*** Begin section ***
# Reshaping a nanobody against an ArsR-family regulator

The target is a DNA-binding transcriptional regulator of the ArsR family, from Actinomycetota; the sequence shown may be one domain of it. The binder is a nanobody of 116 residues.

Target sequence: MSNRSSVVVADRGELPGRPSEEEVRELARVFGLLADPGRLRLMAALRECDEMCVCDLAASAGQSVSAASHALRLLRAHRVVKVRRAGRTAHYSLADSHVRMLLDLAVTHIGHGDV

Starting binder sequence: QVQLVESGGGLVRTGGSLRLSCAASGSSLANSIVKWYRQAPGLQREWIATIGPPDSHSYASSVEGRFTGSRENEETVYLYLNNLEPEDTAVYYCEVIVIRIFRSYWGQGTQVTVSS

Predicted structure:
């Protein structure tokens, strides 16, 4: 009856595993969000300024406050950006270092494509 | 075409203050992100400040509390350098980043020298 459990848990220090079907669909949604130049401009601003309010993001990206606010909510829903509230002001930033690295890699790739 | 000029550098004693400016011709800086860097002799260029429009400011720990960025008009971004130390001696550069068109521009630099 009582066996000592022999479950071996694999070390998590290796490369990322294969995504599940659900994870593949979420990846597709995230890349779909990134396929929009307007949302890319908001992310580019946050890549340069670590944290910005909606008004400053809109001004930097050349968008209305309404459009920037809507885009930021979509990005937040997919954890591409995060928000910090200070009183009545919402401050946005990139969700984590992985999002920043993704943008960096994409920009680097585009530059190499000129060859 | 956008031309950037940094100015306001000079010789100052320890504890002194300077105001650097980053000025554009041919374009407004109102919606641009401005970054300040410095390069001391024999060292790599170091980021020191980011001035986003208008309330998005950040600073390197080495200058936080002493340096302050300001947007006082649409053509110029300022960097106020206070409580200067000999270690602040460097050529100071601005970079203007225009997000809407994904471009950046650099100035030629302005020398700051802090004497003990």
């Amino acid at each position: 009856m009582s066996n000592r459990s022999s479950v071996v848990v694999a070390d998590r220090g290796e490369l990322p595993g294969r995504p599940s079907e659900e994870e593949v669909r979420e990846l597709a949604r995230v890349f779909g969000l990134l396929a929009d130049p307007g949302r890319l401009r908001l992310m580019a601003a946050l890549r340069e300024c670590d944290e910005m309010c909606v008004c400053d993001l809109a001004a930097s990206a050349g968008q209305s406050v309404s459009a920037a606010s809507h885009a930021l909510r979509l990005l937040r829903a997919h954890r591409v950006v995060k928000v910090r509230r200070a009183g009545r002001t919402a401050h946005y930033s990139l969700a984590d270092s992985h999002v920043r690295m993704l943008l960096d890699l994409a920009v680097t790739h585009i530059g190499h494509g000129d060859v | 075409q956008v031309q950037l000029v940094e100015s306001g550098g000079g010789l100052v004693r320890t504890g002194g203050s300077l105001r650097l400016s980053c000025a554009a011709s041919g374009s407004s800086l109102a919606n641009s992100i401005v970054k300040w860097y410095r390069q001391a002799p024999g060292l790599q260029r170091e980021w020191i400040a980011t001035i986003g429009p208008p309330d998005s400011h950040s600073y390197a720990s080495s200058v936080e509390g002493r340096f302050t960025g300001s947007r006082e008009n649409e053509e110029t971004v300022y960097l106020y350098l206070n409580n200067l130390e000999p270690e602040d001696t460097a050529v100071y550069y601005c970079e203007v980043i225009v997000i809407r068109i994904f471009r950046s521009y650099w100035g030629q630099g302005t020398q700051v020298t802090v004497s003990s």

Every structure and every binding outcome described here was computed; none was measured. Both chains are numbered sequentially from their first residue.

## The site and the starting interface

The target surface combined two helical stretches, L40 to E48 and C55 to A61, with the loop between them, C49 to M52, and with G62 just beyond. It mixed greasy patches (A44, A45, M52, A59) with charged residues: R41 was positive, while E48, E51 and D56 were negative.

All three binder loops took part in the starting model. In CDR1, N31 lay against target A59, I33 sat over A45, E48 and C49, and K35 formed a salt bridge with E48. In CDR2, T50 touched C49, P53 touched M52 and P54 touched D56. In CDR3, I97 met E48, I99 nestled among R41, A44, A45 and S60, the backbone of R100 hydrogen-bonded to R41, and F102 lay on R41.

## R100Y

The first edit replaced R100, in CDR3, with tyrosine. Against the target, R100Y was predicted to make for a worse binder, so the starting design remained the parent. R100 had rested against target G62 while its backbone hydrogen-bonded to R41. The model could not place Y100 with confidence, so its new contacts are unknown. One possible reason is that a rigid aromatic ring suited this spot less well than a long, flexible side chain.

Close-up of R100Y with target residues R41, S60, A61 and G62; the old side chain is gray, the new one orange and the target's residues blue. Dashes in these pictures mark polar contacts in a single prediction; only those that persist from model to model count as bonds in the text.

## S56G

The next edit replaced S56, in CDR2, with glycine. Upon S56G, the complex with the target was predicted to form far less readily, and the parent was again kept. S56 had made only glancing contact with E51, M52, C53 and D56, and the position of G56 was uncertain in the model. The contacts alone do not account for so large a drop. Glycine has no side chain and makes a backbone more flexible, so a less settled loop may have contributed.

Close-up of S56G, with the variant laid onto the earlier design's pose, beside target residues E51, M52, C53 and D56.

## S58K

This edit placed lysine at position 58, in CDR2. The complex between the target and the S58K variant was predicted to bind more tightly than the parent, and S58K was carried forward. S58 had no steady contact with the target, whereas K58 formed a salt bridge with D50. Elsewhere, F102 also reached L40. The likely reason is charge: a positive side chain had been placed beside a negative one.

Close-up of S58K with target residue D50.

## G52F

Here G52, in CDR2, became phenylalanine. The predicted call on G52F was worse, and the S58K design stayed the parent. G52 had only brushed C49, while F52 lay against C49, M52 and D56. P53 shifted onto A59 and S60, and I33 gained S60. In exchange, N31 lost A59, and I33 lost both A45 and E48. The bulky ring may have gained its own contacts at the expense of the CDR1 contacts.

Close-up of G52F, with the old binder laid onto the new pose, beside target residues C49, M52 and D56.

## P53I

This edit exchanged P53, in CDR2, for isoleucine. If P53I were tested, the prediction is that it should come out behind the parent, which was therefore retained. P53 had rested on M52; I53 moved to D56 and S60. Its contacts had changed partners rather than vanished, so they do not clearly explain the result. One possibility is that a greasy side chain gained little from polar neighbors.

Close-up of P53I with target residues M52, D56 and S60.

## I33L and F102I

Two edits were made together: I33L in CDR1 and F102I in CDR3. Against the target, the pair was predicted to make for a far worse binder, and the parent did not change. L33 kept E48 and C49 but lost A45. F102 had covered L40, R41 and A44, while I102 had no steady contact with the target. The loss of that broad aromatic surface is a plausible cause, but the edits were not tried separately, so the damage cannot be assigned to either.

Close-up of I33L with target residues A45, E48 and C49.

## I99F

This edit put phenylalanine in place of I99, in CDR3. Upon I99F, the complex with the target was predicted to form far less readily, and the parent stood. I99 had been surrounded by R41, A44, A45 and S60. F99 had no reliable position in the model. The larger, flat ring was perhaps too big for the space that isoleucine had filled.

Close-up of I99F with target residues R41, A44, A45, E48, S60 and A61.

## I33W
*** End section ***
▶ _WORK REQUEST_
Output the records again in full. Keep every character as written.

▶ _ANSWER SPACE_
# Reshaping a nanobody against an ArsR-family regulator

The target is a DNA-binding transcriptional regulator of the ArsR family, from Actinomycetota; the sequence shown may be one domain of it. The binder is a nanobody of 116 residues.

Target sequence: MSNRSSVVVADRGELPGRPSEEEVRELARVFGLLADPGRLRLMAALRECDEMCVCDLAASAGQSVSAASHALRLLRAHRVVKVRRAGRTAHYSLADSHVRMLLDLAVTHIGHGDV

Starting binder sequence: QVQLVESGGGLVRTGGSLRLSCAASGSSLANSIVKWYRQAPGLQREWIATIGPPDSHSYASSVEGRFTGSRENEETVYLYLNNLEPEDTAVYYCEVIVIRIFRSYWGQGTQVTVSS

Predicted structure:
């Protein structure tokens, strides 16, 4: 009856595993969000300024406050950006270092494509 | 075409203050992100400040509390350098980043020298 459990848990220090079907669909949604130049401009601003309010993001990206606010909510829903509230002001930033690295890699790739 | 000029550098004693400016011709800086860097002799260029429009400011720990960025008009971004130390001696550069068109521009630099 009582066996000592022999479950071996694999070390998590290796490369990322294969995504599940659900994870593949979420990846597709995230890349779909990134396929929009307007949302890319908001992310580019946050890549340069670590944290910005909606008004400053809109001004930097050349968008209305309404459009920037809507885009930021979509990005937040997919954890591409995060928000910090200070009183009545919402401050946005990139969700984590992985999002920043993704943008960096994409920009680097585009530059190499000129060859 | 956008031309950037940094100015306001000079010789100052320890504890002194300077105001650097980053000025554009041919374009407004109102919606641009401005970054300040410095390069001391024999060292790599170091980021020191980011001035986003208008309330998005950040600073390197080495200058936080002493340096302050300001947007006082649409053509110029300022960097106020206070409580200067000999270690602040460097050529100071601005970079203007225009997000809407994904471009950046650099100035030629302005020398700051802090004497003990």
């Amino acid at each position: 009856m009582s066996n000592r459990s022999s479950v071996v848990v694999a070390d998590r220090g290796e490369l990322p595993g294969r995504p599940s079907e659900e994870e593949v669909r979420e990846l597709a949604r995230v890349f779909g969000l990134l396929a929009d130049p307007g949302r890319l401009r908001l992310m580019a601003a946050l890549r340069e300024c670590d944290e910005m309010c909606v008004c400053d993001l809109a001004a930097s990206a050349g968008q209305s406050v309404s459009a920037a606010s809507h885009a930021l909510r979509l990005l937040r829903a997919h954890r591409v950006v995060k928000v910090r509230r200070a009183g009545r002001t919402a401050h946005y930033s990139l969700a984590d270092s992985h999002v920043r690295m993704l943008l960096d890699l994409a920009v680097t790739h585009i530059g190499h494509g000129d060859v | 075409q956008v031309q950037l000029v940094e100015s306001g550098g000079g010789l100052v004693r320890t504890g002194g203050s300077l105001r650097l400016s980053c000025a554009a011709s041919g374009s407004s800086l109102a919606n641009s992100i401005v970054k300040w860097y410095r390069q001391a002799p024999g060292l790599q260029r170091e980021w020191i400040a980011t001035i986003g429009p208008p309330d998005s400011h950040s600073y390197a720990s080495s200058v936080e509390g002493r340096f302050t960025g300001s947007r006082e008009n649409e053509e110029t971004v300022y960097l106020y350098l206070n409580n200067l130390e000999p270690e602040d001696t460097a050529v100071y550069y601005c970079e203007v980043i225009v997000i809407r068109i994904f471009r950046s521009y650099w100035g030629q630099g302005t020398q700051v020298t802090v004497s003990s």

Every structure and every binding outcome described here was computed; none was measured. Both chains are numbered sequentially from their first residue.

## The site and the starting interface

The target surface combined two helical stretches, L40 to E48 and C55 to A61, with the loop between them, C49 to M52, and with G62 just beyond. It mixed greasy patches (A44, A45, M52, A59) with charged residues: R41 was positive, while E48, E51 and D56 were negative.

All three binder loops took part in the starting model. In CDR1, N31 lay against target A59, I33 sat over A45, E48 and C49, and K35 formed a salt bridge with E48. In CDR2, T50 touched C49, P53 touched M52 and P54 touched D56. In CDR3, I97 met E48, I99 nestled among R41, A44, A45 and S60, the backbone of R100 hydrogen-bonded to R41, and F102 lay on R41.

## R100Y

The first edit replaced R100, in CDR3, with tyrosine. Against the target, R100Y was predicted to make for a worse binder, so the starting design remained the parent. R100 had rested against target G62 while its backbone hydrogen-bonded to R41. The model could not place Y100 with confidence, so its new contacts are unknown. One possible reason is that a rigid aromatic ring suited this spot less well than a long, flexible side chain.

Close-up of R100Y with target residues R41, S60, A61 and G62; the old side chain is gray, the new one orange and the target's residues blue. Dashes in these pictures mark polar contacts in a single prediction; only those that persist from model to model count as bonds in the text.

## S56G

The next edit replaced S56, in CDR2, with glycine. Upon S56G, the complex with the target was predicted to form far less readily, and the parent was again kept. S56 had made only glancing contact with E51, M52, C53 and D56, and the position of G56 was uncertain in the model. The contacts alone do not account for so large a drop. Glycine has no side chain and makes a backbone more flexible, so a less settled loop may have contributed.

Close-up of S56G, with the variant laid onto the earlier design's pose, beside target residues E51, M52, C53 and D56.

## S58K

This edit placed lysine at position 58, in CDR2. The complex between the target and the S58K variant was predicted to bind more tightly than the parent, and S58K was carried forward. S58 had no steady contact with the target, whereas K58 formed a salt bridge with D50. Elsewhere, F102 also reached L40. The likely reason is charge: a positive side chain had been placed beside a negative one.

Close-up of S58K with target residue D50.

## G52F

Here G52, in CDR2, became phenylalanine. The predicted call on G52F was worse, and the S58K design stayed the parent. G52 had only brushed C49, while F52 lay against C49, M52 and D56. P53 shifted onto A59 and S60, and I33 gained S60. In exchange, N31 lost A59, and I33 lost both A45 and E48. The bulky ring may have gained its own contacts at the expense of the CDR1 contacts.

Close-up of G52F, with the old binder laid onto the new pose, beside target residues C49, M52 and D56.

## P53I

This edit exchanged P53, in CDR2, for isoleucine. If P53I were tested, the prediction is that it should come out behind the parent, which was therefore retained. P53 had rested on M52; I53 moved to D56 and S60. Its contacts had changed partners rather than vanished, so they do not clearly explain the result. One possibility is that a greasy side chain gained little from polar neighbors.

Close-up of P53I with target residues M52, D56 and S60.

## I33L and F102I

Two edits were made together: I33L in CDR1 and F102I in CDR3. Against the target, the pair was predicted to make for a far worse binder, and the parent did not change. L33 kept E48 and C49 but lost A45. F102 had covered L40, R41 and A44, while I102 had no steady contact with the target. The loss of that broad aromatic surface is a plausible cause, but the edits were not tried separately, so the damage cannot be assigned to either.

Close-up of I33L with target residues A45, E48 and C49.

## I99F

This edit put phenylalanine in place of I99, in CDR3. Upon I99F, the complex with the target was predicted to form far less readily, and the parent stood. I99 had been surrounded by R41, A44, A45 and S60. F99 had no reliable position in the model. The larger, flat ring was perhaps too big for the space that isoleucine had filled.

Close-up of I99F with target residues R41, A44, A45, E48, S60 and A61.

## I33W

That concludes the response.